Mar 04, 2004
India recently set up a National Mission on Bamboo Technology at an outlay of Rs 2,600 crores in acknowledgement of bamboo’s potential to broad-spread prosperity. India’s 7 north-eastern states’ relative isolation and non-industrialised condition, make them ideal for spear heading a bamboo centred economy.
India is second only to China in the 136 genetic varieties of bamboo [’dendrocalamus’] it has, spread throughout the land. India also has 130 million tonnes of standing crop. It is expert’s opinion that China’s bamboo craftsmen, fine though they are, have become rather set in their ways, whereas India’s, are more versatile and innovative. And yet China’s bamboo economy is Rs 26,000 crores and India’s is a puny Rs 2,000 crores.
Why? There are three reasons. One, China has for long had a focused programme to develop its bamboo economy. In fact the International Network of Bamboo and Rattan [INBR website], created jointly by 27 countries, is head-quartered in Beijing. Another reason is that bamboo is a tragically poetic plant: it dies as soon as it flowers, and whole tracts die en masse, as is happening now in the NE states. But INBR’s Ian Hunter says this can be managed well, using China’s experience. The final reason is that India’s bamboo stands are in notified forests and laws prohibit their felling and transport. There are moves now to de-link bamboo from other forest produce.
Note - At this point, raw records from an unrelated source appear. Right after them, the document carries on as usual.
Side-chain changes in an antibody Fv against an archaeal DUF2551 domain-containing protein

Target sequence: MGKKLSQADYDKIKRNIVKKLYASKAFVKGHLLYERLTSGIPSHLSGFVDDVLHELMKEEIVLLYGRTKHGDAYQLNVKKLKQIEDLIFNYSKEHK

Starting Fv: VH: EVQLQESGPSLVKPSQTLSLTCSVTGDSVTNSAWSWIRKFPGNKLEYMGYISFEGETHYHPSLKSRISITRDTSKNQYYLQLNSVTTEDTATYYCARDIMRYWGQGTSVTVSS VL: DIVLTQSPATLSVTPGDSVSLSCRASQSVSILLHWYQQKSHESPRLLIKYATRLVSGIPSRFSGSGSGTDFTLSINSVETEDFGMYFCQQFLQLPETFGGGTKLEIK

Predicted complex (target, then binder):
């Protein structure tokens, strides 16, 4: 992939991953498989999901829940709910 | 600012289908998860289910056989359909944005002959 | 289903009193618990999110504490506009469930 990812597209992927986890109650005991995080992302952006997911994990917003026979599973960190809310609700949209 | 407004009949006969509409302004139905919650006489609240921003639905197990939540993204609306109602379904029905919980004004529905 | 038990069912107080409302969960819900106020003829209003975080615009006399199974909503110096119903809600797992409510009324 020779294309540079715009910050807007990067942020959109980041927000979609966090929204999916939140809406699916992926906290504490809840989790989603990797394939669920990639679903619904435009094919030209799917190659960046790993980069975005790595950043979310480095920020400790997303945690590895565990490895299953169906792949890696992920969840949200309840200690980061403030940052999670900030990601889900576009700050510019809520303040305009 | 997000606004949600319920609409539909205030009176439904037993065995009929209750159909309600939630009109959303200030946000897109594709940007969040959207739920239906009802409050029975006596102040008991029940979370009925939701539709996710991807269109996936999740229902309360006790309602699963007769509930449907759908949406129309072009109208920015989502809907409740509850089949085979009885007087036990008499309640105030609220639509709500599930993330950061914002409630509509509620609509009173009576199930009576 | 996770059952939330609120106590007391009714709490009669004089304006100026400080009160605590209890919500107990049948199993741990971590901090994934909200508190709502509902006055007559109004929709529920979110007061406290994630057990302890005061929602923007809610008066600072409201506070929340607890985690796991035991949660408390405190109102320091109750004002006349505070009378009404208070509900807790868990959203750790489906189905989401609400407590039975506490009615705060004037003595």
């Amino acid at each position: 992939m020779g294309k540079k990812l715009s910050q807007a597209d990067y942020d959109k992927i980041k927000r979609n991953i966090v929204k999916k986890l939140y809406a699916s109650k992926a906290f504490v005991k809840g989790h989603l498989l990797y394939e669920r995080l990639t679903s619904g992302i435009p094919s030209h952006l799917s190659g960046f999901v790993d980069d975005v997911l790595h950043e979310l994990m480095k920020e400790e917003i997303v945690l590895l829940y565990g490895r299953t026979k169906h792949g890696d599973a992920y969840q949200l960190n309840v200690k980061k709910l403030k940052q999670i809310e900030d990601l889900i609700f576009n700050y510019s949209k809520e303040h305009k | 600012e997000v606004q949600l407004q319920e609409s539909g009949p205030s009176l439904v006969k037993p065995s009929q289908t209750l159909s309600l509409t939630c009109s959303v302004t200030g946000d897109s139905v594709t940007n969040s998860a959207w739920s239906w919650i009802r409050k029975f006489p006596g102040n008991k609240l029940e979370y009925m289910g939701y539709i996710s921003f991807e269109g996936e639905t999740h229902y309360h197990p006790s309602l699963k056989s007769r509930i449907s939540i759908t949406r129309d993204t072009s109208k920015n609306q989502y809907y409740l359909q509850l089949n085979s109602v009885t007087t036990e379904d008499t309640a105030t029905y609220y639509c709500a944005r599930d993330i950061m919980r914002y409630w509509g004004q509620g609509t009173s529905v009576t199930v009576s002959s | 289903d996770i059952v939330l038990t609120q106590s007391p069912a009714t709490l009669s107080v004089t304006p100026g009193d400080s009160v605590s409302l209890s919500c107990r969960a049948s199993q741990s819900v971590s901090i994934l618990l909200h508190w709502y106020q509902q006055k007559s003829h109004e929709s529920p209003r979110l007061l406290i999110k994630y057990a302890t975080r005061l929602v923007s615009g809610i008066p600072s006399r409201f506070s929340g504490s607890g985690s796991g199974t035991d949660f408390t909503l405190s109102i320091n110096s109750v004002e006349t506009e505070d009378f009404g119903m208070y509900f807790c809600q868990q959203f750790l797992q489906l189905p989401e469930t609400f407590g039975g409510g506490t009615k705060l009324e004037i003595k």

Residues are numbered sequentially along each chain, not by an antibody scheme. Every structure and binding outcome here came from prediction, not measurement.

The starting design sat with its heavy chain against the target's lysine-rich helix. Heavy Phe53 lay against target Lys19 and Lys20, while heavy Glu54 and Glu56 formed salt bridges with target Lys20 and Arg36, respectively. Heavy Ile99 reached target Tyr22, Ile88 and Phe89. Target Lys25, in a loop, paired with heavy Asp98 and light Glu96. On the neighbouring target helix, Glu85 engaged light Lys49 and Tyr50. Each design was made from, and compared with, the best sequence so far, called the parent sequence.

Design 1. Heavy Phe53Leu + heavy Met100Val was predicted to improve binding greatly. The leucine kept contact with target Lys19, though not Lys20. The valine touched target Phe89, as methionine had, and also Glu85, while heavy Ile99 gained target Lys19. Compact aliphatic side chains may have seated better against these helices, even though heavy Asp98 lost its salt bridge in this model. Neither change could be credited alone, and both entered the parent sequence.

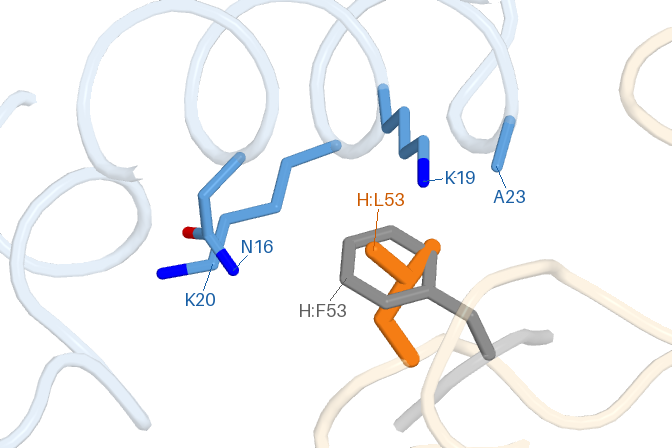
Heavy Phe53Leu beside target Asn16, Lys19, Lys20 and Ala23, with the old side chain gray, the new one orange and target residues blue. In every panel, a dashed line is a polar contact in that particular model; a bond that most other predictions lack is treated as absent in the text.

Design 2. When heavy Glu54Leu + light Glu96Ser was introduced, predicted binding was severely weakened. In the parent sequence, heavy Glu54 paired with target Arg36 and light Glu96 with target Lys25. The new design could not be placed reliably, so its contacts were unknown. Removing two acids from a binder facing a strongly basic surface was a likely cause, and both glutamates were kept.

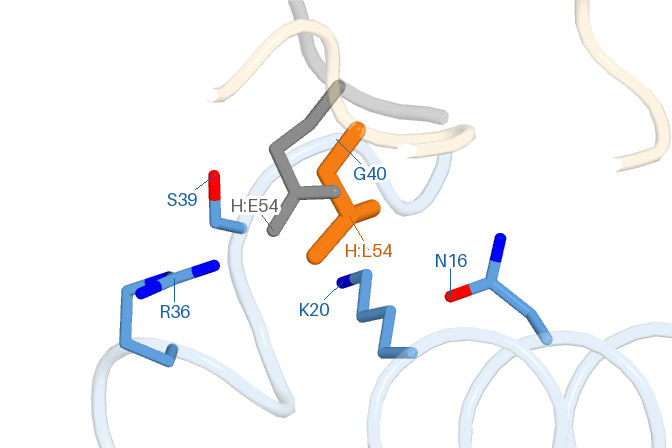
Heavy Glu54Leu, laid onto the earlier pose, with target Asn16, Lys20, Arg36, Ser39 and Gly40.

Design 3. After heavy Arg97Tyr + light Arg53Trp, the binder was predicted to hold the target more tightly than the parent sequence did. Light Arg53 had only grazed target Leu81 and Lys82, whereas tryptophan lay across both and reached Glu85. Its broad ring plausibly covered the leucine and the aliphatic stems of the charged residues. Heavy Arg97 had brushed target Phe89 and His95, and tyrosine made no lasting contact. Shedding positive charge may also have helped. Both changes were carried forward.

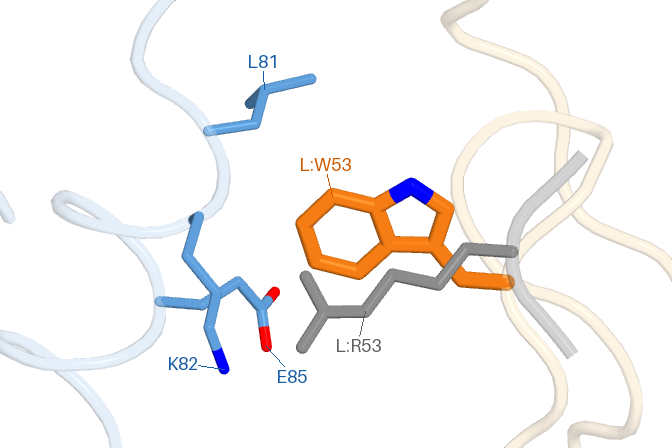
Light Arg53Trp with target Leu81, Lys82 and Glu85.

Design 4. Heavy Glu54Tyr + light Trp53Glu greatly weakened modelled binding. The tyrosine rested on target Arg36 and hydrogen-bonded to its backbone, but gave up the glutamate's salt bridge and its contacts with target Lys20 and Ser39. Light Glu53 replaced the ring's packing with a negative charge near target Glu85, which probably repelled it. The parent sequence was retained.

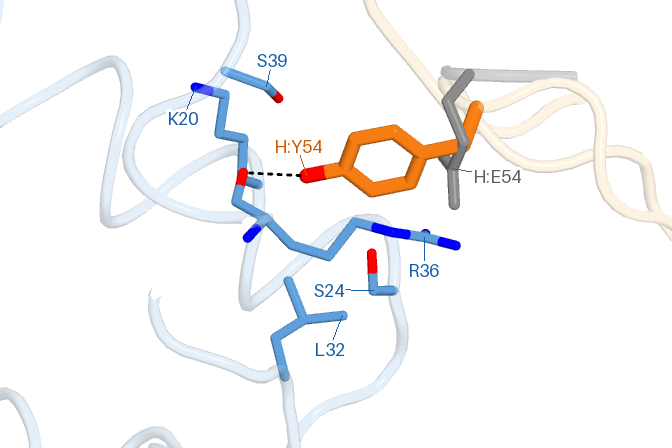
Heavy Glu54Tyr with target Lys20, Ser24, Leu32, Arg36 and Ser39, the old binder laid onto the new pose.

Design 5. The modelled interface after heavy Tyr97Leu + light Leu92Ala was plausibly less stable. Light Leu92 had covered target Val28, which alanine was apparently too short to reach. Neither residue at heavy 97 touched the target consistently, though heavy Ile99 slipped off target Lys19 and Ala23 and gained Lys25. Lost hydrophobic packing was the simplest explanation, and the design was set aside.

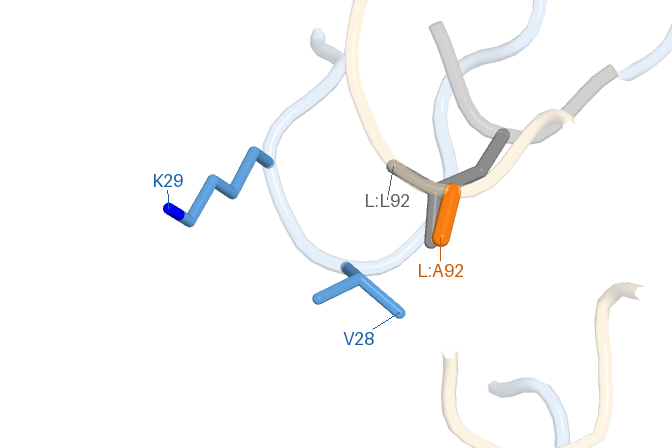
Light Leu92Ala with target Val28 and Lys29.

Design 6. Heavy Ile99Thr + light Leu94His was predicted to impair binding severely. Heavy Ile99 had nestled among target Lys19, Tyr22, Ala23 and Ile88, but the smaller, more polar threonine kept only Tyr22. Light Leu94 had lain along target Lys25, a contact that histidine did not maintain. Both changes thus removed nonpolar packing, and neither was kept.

The Technology Mission is mandated to address all these problems. It will spend Rs 2,000 crores to develop two million hectares of new bamboo plantations, Rs 275 crores to train and enhance craftsmen’s skills, Rs 139 crores to develop products, processes and standards and Rs 129 crores to develop markets. By 2007, India’s bamboo economy is expected to touch Rs 16,000 crores and Rs 26,000 crores by 2015.